Shipping companies, fuel and engine manufacturers and suppliers and shipping service providers operating out of the Port of Rotterdam will be able to access the funding if their project relies on green fuel options. The scheme, which will run until 2022, will focus on fuel projects which will reduce CO2 emissions by more than 50 per cent, including renewable and low-carbon fuels; though projects based around biofuels will have to show that their fuel is “advanced” and derives from residual or waste flows.

The Port of Rotterdam is Europe’s largest bunkering port, with around 11 million cubic metres of bunker fuel per year supplied to ships berthed in the port. Allard Castelein, CEO of the Port of Rotterdam Authority, said: “We wish to play an active part in the reduction of CO2 emissions generated by the shipping sector. Through this scheme, we are able to give various parties just that extra financial push they need to realise a concrete project in this area.”

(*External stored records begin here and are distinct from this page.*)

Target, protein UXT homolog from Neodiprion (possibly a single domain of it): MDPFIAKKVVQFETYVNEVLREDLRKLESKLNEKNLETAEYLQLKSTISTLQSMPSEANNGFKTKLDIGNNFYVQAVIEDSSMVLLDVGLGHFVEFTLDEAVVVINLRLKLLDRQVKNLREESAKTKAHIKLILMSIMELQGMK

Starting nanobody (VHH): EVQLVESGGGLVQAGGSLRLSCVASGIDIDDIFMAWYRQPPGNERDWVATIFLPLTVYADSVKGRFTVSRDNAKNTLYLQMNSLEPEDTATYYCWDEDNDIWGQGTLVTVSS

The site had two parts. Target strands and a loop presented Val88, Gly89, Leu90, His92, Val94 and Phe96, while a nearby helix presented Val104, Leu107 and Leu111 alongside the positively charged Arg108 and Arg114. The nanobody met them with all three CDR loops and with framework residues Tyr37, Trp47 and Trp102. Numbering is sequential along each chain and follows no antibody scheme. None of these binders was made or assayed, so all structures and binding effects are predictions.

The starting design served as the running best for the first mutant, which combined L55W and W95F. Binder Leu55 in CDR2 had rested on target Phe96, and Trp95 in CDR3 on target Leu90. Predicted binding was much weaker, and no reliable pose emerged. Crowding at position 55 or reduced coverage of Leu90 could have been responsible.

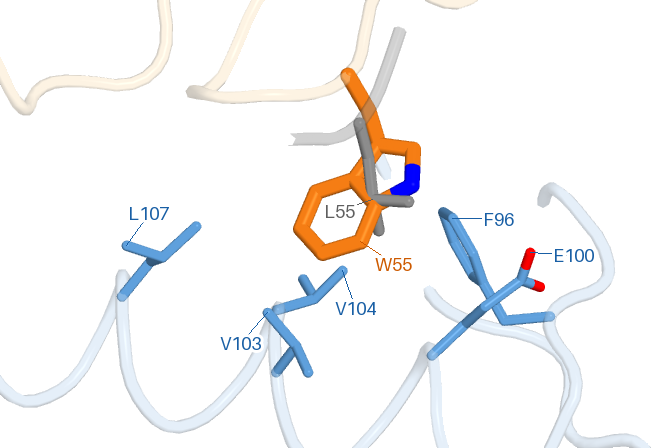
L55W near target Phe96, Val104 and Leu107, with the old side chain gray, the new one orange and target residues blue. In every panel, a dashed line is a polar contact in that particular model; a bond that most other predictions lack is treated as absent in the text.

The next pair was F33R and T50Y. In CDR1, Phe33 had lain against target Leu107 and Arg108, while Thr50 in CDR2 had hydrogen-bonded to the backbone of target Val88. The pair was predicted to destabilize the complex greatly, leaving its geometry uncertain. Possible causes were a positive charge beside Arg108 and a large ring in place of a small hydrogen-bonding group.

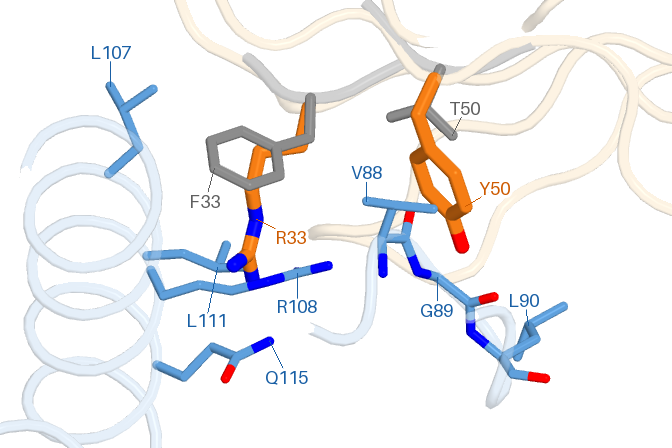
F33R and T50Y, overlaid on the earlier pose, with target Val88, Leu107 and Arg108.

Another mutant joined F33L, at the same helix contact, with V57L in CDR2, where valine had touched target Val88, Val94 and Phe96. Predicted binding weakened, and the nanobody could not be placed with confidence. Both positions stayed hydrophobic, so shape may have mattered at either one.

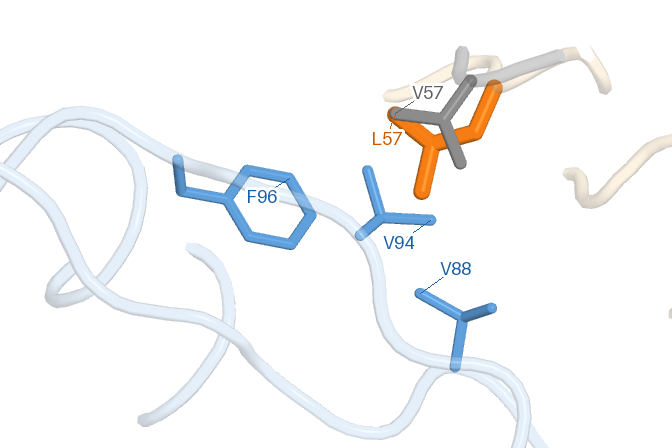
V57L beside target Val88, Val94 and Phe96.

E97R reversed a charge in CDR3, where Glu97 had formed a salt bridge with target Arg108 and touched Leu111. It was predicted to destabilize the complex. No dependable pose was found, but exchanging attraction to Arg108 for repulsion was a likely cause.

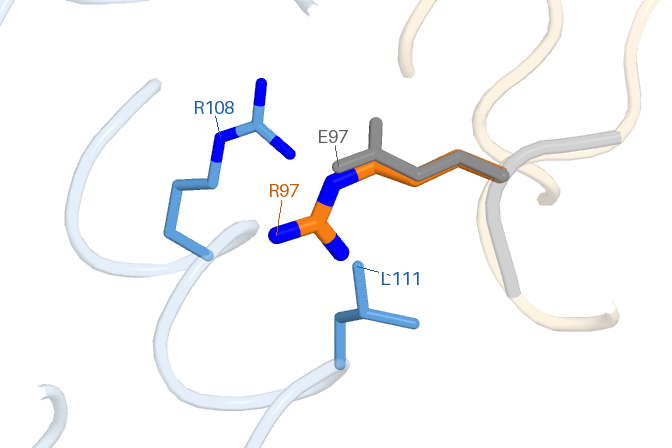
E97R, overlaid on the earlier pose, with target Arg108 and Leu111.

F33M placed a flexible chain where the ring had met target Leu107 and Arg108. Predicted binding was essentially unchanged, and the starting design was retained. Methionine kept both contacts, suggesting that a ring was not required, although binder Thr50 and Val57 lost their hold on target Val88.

The Port of Rotterdam Authority is actively working towards the full decarbonisation of the maritime logistics chains which run via Rotterdam’s port as part of greater efforts throughout the Netherlands to reduce carbon emissions and combat climate change. The green fuel funding scheme is in line with goals previously laid out in the World Ports Climate Action Programme, a Rotterdam initiative launched in September 2018 in partnership with port authorities in Antwerp (Belgium), Barcelona (Spain), Hamburg (Germany), Long Beach (USA), Los Angeles (USA) and Vancouver (Canada) with the goal of reducing the shipping industry’s impact on climate change and global warming.

At the launch of the World Ports Climate Action Programme, Allard Castelein said: “The Paris Agreement has set a clear target: we need to limit global warming to well below 2°C. It is vital in this context to reduce the emissions generated by maritime transport. As critical hubs in the global maritime transport network, I am convinced that ports can make a significant contribution.”